Goal of the exercise » Please report each line of the data below that contains "QVQLQESGGGLVQAGGSLRLSCAASERDFRYYVVGWFRQGPGKEREFAAAIDLDSGRTYYADSVKGRFTISRDNDKNTVYLQMNSLKPDDTAVYYCAASVLSIWTFRRSPGAIDYWGQGTQVTVSS".

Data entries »
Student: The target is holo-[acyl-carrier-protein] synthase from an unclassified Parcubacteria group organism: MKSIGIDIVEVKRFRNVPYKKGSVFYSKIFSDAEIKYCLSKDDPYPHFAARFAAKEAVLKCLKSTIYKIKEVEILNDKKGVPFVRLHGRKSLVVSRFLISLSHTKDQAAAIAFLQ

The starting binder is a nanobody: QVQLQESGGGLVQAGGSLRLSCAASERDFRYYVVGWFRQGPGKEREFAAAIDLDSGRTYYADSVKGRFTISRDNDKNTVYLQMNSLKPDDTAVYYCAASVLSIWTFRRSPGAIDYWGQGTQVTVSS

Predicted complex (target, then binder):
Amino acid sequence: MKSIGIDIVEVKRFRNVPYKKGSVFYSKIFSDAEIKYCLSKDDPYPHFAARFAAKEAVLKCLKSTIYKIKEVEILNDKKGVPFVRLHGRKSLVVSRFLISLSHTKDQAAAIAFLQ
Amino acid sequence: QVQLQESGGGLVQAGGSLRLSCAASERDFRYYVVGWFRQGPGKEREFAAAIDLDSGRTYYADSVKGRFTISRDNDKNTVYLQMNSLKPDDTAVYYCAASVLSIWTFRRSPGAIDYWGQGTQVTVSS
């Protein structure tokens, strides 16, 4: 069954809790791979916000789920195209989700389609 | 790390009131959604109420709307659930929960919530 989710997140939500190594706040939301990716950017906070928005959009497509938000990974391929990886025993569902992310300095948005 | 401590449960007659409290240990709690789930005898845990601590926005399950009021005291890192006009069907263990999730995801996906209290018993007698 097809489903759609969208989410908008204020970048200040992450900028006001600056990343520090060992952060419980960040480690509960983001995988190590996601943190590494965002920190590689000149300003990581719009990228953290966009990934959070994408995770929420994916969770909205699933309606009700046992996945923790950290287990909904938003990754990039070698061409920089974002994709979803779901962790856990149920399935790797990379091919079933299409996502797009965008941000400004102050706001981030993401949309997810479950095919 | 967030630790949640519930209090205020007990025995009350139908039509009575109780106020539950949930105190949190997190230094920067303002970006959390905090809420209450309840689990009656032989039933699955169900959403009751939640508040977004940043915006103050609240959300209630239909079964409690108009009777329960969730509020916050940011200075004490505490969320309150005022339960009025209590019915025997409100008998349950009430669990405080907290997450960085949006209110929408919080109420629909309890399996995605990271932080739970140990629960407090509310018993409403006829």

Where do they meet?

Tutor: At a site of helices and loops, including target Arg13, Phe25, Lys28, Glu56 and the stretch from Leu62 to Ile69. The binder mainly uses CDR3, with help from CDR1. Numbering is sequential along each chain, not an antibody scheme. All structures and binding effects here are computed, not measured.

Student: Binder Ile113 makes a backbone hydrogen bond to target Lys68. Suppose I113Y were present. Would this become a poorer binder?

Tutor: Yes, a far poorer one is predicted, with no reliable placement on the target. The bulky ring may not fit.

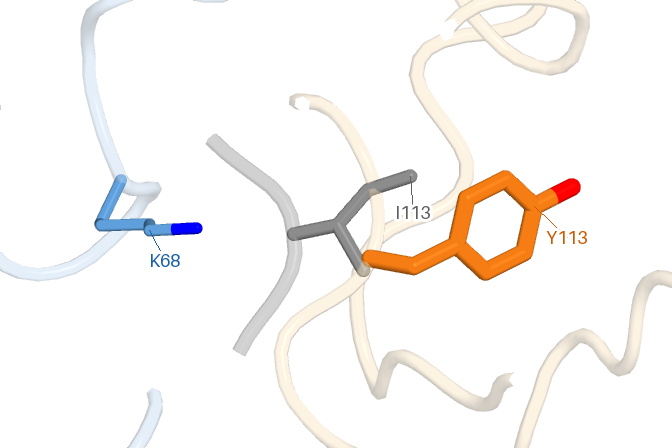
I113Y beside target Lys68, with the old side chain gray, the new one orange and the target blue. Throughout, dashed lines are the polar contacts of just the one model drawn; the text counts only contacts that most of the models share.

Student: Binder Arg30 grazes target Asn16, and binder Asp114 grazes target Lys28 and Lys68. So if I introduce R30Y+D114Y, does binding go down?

Result below »
The starting binder is a nanobody: QVQLQESGGGLVQAGGSLRLSCAASERDFRYYVVGWFRQGPGKEREFAAAIDLDSGRTYYADSVKGRFTISRDNDKNTVYLQMNSLKPDDTAVYYCAASVLSIWTFRRSPGAIDYWGQGTQVTVSS
Amino acid sequence: QVQLQESGGGLVQAGGSLRLSCAASERDFRYYVVGWFRQGPGKEREFAAAIDLDSGRTYYADSVKGRFTISRDNDKNTVYLQMNSLKPDDTAVYYCAASVLSIWTFRRSPGAIDYWGQGTQVTVSS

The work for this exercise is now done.